The input below:
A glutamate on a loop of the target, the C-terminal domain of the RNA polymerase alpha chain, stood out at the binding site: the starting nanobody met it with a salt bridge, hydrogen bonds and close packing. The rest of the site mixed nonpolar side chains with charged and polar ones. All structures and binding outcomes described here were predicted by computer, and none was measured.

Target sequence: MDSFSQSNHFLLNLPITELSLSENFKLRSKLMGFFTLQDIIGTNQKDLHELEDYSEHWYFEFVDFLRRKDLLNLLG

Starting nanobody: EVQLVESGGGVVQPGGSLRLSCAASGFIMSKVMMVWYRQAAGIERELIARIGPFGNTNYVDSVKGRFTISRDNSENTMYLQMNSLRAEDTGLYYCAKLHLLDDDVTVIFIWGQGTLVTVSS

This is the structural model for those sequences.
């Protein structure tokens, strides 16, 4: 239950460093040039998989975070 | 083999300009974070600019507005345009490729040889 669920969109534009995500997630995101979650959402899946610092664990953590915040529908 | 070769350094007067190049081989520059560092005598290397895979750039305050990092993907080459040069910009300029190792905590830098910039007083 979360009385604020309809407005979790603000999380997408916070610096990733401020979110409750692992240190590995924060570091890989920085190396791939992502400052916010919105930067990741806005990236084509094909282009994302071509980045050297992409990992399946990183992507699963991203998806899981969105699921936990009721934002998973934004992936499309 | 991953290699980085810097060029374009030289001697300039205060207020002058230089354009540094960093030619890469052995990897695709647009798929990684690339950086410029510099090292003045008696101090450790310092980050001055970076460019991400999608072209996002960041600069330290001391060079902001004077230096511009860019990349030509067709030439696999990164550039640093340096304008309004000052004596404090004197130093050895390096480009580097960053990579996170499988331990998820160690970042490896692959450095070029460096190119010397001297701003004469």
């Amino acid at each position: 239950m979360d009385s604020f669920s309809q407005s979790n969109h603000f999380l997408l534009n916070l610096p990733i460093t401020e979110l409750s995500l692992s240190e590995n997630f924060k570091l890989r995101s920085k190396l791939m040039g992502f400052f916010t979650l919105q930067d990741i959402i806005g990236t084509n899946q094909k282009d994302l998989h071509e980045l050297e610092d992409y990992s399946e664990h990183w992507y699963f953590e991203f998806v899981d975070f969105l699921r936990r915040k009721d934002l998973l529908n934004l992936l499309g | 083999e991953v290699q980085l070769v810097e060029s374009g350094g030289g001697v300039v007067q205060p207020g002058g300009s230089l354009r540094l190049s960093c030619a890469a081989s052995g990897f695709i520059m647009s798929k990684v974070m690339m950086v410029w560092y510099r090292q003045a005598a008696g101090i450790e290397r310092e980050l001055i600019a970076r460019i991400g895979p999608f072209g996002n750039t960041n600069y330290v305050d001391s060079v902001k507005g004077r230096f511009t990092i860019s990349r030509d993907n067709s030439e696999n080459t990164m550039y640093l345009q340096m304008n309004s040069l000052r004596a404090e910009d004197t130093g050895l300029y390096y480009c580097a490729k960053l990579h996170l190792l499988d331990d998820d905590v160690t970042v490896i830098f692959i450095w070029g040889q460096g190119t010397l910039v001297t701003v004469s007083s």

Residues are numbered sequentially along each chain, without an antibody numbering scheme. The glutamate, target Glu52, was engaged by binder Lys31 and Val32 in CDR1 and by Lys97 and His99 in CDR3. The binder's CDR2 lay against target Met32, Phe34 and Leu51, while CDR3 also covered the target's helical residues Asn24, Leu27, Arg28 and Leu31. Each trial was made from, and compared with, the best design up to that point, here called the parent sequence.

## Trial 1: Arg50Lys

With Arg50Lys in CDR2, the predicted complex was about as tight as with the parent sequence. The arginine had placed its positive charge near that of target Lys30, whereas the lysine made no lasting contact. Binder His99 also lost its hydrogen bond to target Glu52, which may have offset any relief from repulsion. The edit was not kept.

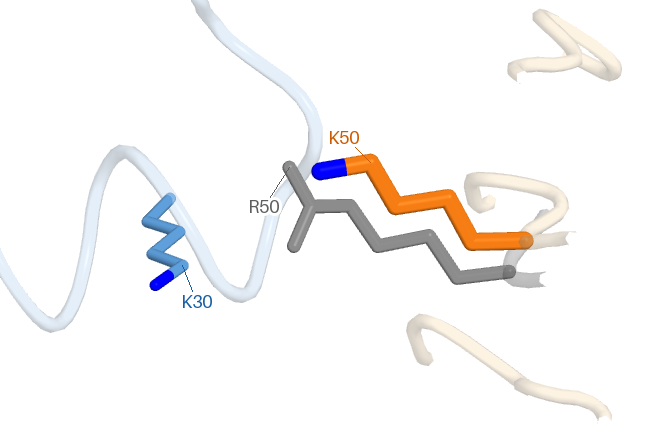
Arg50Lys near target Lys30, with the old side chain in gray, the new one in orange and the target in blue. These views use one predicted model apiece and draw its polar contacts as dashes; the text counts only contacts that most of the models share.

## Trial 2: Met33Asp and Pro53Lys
End of The input.
- [Task instructions]:
Every line above should be retyped exactly; the pictures do not belong in the copy.

- [Result]:
A glutamate on a loop of the target, the C-terminal domain of the RNA polymerase alpha chain, stood out at the binding site: the starting nanobody met it with a salt bridge, hydrogen bonds and close packing. The rest of the site mixed nonpolar side chains with charged and polar ones. All structures and binding outcomes described here were predicted by computer, and none was measured.

Target sequence: MDSFSQSNHFLLNLPITELSLSENFKLRSKLMGFFTLQDIIGTNQKDLHELEDYSEHWYFEFVDFLRRKDLLNLLG

Starting nanobody: EVQLVESGGGVVQPGGSLRLSCAASGFIMSKVMMVWYRQAAGIERELIARIGPFGNTNYVDSVKGRFTISRDNSENTMYLQMNSLRAEDTGLYYCAKLHLLDDDVTVIFIWGQGTLVTVSS

This is the structural model for those sequences.
């Protein structure tokens, strides 16, 4: 239950460093040039998989975070 | 083999300009974070600019507005345009490729040889 669920969109534009995500997630995101979650959402899946610092664990953590915040529908 | 070769350094007067190049081989520059560092005598290397895979750039305050990092993907080459040069910009300029190792905590830098910039007083 979360009385604020309809407005979790603000999380997408916070610096990733401020979110409750692992240190590995924060570091890989920085190396791939992502400052916010919105930067990741806005990236084509094909282009994302071509980045050297992409990992399946990183992507699963991203998806899981969105699921936990009721934002998973934004992936499309 | 991953290699980085810097060029374009030289001697300039205060207020002058230089354009540094960093030619890469052995990897695709647009798929990684690339950086410029510099090292003045008696101090450790310092980050001055970076460019991400999608072209996002960041600069330290001391060079902001004077230096511009860019990349030509067709030439696999990164550039640093340096304008309004000052004596404090004197130093050895390096480009580097960053990579996170499988331990998820160690970042490896692959450095070029460096190119010397001297701003004469």
């Amino acid at each position: 239950m979360d009385s604020f669920s309809q407005s979790n969109h603000f999380l997408l534009n916070l610096p990733i460093t401020e979110l409750s995500l692992s240190e590995n997630f924060k570091l890989r995101s920085k190396l791939m040039g992502f400052f916010t979650l919105q930067d990741i959402i806005g990236t084509n899946q094909k282009d994302l998989h071509e980045l050297e610092d992409y990992s399946e664990h990183w992507y699963f953590e991203f998806v899981d975070f969105l699921r936990r915040k009721d934002l998973l529908n934004l992936l499309g | 083999e991953v290699q980085l070769v810097e060029s374009g350094g030289g001697v300039v007067q205060p207020g002058g300009s230089l354009r540094l190049s960093c030619a890469a081989s052995g990897f695709i520059m647009s798929k990684v974070m690339m950086v410029w560092y510099r090292q003045a005598a008696g101090i450790e290397r310092e980050l001055i600019a970076r460019i991400g895979p999608f072209g996002n750039t960041n600069y330290v305050d001391s060079v902001k507005g004077r230096f511009t990092i860019s990349r030509d993907n067709s030439e696999n080459t990164m550039y640093l345009q340096m304008n309004s040069l000052r004596a404090e910009d004197t130093g050895l300029y390096y480009c580097a490729k960053l990579h996170l190792l499988d331990d998820d905590v160690t970042v490896i830098f692959i450095w070029g040889q460096g190119t010397l910039v001297t701003v004469s007083s």

Residues are numbered sequentially along each chain, without an antibody numbering scheme. The glutamate, target Glu52, was engaged by binder Lys31 and Val32 in CDR1 and by Lys97 and His99 in CDR3. The binder's CDR2 lay against target Met32, Phe34 and Leu51, while CDR3 also covered the target's helical residues Asn24, Leu27, Arg28 and Leu31. Each trial was made from, and compared with, the best design up to that point, here called the parent sequence.

## Trial 1: Arg50Lys

With Arg50Lys in CDR2, the predicted complex was about as tight as with the parent sequence. The arginine had placed its positive charge near that of target Lys30, whereas the lysine made no lasting contact. Binder His99 also lost its hydrogen bond to target Glu52, which may have offset any relief from repulsion. The edit was not kept.

Arg50Lys near target Lys30, with the old side chain in gray, the new one in orange and the target in blue. These views use one predicted model apiece and draw its polar contacts as dashes; the text counts only contacts that most of the models share.

## Trial 2: Met33Asp and Pro53Lys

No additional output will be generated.